1. Field of the Invention
The present invention relates to protecting digital information. More particularly, the present invention relates to protecting digital information from unauthorized access using cryptographic techniques, physical encapsulation of digital information, and watermarking.
2. Description of the Related Art
Modern digital technology has provided numerous ways of accessing, viewing, storing, and distributing information. Indeed, it has become so easy to access, store, retrieve, and distribute information that some content owners are having difficulty taking economic advantage of their property because of content piracy. For example, the wide, but unauthorized, availability of copyrighted music on the Internet has resulted in lost sales and revenues to the copyright owners. Fear of similar problems has made some content owners reluctant to set up certain types of distribution systems for their products.

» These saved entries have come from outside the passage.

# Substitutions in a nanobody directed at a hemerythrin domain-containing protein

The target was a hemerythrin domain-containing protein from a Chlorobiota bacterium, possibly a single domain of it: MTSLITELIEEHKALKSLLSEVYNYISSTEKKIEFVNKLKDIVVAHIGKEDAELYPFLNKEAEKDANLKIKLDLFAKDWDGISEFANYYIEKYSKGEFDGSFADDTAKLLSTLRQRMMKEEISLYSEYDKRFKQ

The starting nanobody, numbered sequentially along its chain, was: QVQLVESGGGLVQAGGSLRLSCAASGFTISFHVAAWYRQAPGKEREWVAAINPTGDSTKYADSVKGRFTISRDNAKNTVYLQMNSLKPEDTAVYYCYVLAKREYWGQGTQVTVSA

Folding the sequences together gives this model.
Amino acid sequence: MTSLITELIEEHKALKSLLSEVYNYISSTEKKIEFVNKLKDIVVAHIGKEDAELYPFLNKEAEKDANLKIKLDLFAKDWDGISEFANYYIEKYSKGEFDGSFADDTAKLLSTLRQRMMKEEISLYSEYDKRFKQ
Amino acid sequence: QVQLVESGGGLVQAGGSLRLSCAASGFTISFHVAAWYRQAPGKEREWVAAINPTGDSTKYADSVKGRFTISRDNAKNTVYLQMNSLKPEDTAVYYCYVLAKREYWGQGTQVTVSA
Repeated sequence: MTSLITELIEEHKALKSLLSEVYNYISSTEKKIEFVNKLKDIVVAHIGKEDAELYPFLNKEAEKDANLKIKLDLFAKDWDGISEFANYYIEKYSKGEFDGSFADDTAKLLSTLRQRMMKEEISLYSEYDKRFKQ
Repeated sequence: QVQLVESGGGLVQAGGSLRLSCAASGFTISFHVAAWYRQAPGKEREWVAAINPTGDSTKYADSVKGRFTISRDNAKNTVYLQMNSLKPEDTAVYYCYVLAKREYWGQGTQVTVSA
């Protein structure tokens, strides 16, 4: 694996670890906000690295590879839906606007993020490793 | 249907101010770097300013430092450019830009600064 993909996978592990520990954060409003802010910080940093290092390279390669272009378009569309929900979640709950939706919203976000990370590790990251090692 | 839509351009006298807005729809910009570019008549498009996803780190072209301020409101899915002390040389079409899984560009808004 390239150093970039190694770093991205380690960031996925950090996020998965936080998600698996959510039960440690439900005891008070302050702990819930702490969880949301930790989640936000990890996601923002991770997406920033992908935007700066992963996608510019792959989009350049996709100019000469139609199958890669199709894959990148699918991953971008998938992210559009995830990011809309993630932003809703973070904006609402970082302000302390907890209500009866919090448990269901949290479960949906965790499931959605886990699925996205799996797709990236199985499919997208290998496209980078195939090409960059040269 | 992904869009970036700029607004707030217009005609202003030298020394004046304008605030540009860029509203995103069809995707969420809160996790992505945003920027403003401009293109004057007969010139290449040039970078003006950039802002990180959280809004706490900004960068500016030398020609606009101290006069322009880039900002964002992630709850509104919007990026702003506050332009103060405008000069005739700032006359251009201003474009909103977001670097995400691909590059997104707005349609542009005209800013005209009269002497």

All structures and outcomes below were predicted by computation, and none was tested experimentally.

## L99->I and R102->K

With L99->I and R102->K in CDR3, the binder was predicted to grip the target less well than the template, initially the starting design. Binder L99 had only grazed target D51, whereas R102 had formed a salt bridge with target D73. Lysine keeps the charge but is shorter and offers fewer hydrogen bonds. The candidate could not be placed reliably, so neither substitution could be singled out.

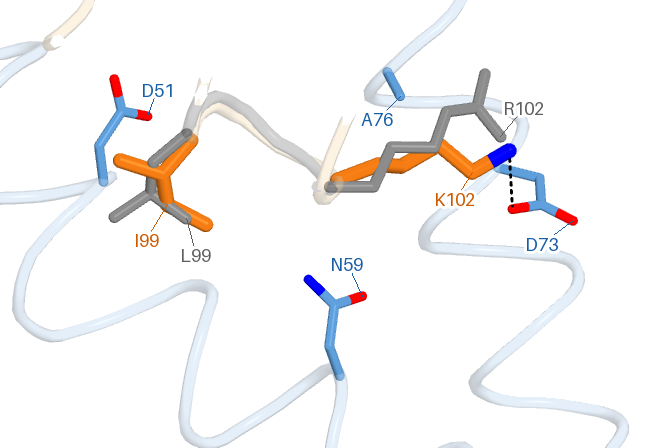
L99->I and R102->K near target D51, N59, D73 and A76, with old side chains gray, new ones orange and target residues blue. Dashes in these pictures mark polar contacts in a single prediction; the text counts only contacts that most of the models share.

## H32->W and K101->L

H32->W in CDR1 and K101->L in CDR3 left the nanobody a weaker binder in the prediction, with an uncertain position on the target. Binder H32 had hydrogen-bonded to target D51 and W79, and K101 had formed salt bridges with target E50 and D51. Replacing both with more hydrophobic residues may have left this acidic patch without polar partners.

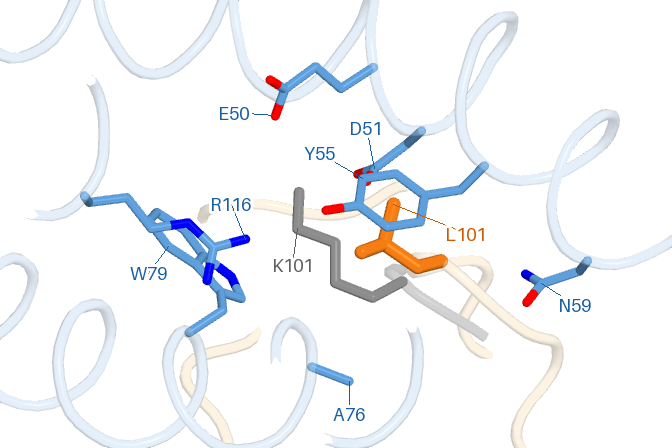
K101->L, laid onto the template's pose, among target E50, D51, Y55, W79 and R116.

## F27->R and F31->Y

A primary reason for such fears is the relative ease with which digital information can be copied and distributed without degradation. Indeed, a digital copy of a digital copy that is transmitted over the Internet and subsequently saved can be identical to the original. In the face of widespread piracy of content, many content owners have resorted to electronic encryption to protect their property.
While electronic encryption is beneficial, it has limitations. To use the encrypted content it first must be decrypted, which means that the end user must have the ability to decrypt. For materials that are widely distributed that means that all end users must be able to decrypt the information, which means that the decryption technique must be widely distributed. Unfortunately, widely distributing a decryption technique tends to defeat the original purpose of encryption. Furthermore, after decryption any end user could digitally copy and distribute the content. For example, a bitstream of digital music can be encrypted to prevent unauthorized access. An authorized user, after decrypting the bitstream, can then simply save and redistribute the bitstream, thus rendering encryption ineffective.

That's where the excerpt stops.